Stored data:
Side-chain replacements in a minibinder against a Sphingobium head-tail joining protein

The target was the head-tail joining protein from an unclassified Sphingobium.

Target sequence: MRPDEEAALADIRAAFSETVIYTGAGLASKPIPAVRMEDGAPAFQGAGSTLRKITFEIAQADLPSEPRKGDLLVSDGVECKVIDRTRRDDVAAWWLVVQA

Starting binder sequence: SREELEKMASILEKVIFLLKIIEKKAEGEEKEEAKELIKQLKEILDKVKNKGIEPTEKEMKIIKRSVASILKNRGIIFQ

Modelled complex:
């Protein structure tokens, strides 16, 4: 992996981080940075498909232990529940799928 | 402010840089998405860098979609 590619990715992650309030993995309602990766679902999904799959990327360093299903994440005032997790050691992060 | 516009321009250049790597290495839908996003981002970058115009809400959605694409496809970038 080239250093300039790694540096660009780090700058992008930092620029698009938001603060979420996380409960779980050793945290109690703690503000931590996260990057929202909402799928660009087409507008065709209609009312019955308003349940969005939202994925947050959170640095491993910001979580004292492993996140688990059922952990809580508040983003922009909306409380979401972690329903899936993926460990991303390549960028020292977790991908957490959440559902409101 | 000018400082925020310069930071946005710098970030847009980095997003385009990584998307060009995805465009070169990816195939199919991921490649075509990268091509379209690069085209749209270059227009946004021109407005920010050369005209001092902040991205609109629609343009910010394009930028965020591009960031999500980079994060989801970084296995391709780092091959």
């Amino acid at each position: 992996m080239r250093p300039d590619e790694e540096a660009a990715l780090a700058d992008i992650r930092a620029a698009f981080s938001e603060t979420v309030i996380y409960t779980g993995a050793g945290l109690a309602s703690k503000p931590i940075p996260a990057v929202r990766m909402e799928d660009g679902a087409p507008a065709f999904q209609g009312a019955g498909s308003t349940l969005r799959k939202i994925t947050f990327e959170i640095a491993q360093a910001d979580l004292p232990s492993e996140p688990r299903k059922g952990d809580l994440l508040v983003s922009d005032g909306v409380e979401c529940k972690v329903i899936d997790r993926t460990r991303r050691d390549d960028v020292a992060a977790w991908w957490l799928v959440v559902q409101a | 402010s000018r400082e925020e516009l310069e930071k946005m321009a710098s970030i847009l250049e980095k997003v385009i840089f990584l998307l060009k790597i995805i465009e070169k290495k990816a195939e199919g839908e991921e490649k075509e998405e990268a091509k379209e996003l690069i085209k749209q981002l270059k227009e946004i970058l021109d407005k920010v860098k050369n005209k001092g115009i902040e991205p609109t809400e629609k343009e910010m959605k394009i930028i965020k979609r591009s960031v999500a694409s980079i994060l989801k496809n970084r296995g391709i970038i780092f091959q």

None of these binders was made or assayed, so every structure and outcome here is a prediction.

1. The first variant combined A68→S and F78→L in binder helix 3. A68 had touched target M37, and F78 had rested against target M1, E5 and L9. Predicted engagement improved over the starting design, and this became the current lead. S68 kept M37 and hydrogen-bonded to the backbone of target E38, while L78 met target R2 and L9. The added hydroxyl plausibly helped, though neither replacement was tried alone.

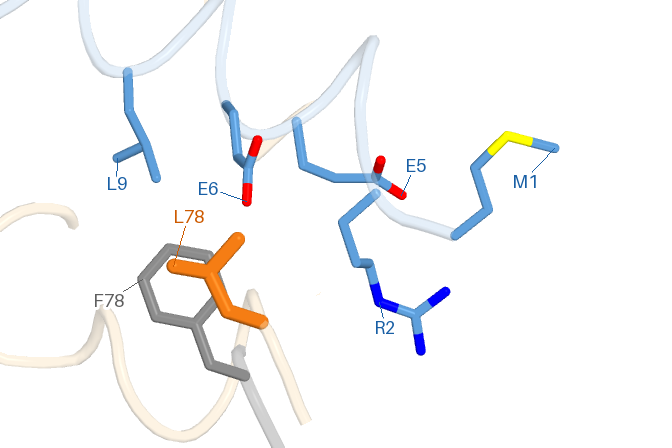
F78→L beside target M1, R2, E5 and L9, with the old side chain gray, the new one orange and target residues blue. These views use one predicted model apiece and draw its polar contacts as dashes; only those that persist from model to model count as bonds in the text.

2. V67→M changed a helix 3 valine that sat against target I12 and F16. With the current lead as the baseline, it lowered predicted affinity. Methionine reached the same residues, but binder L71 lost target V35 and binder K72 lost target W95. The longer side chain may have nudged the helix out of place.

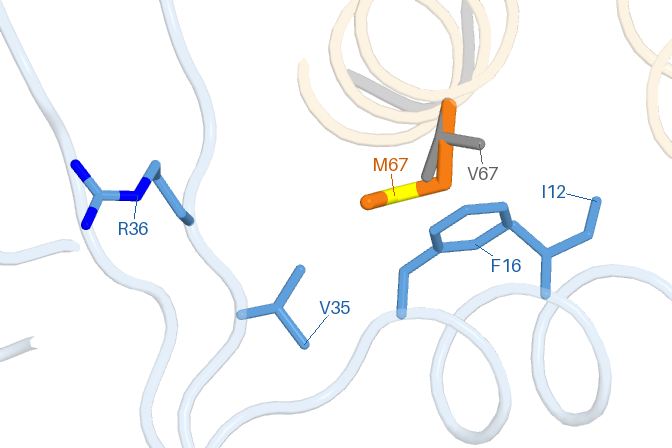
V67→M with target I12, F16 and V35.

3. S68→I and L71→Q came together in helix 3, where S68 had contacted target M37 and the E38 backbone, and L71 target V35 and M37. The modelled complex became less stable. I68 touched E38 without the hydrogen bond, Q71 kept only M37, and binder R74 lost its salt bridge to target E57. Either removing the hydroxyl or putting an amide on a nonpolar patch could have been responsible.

* [TRY IT] Whenever a line includes the word "tail", pull it out of the entries.

* [SOLUTION FOR THIS TASK]
Side-chain replacements in a minibinder against a Sphingobium head-tail joining protein
The target was the head-tail joining protein from an unclassified Sphingobium.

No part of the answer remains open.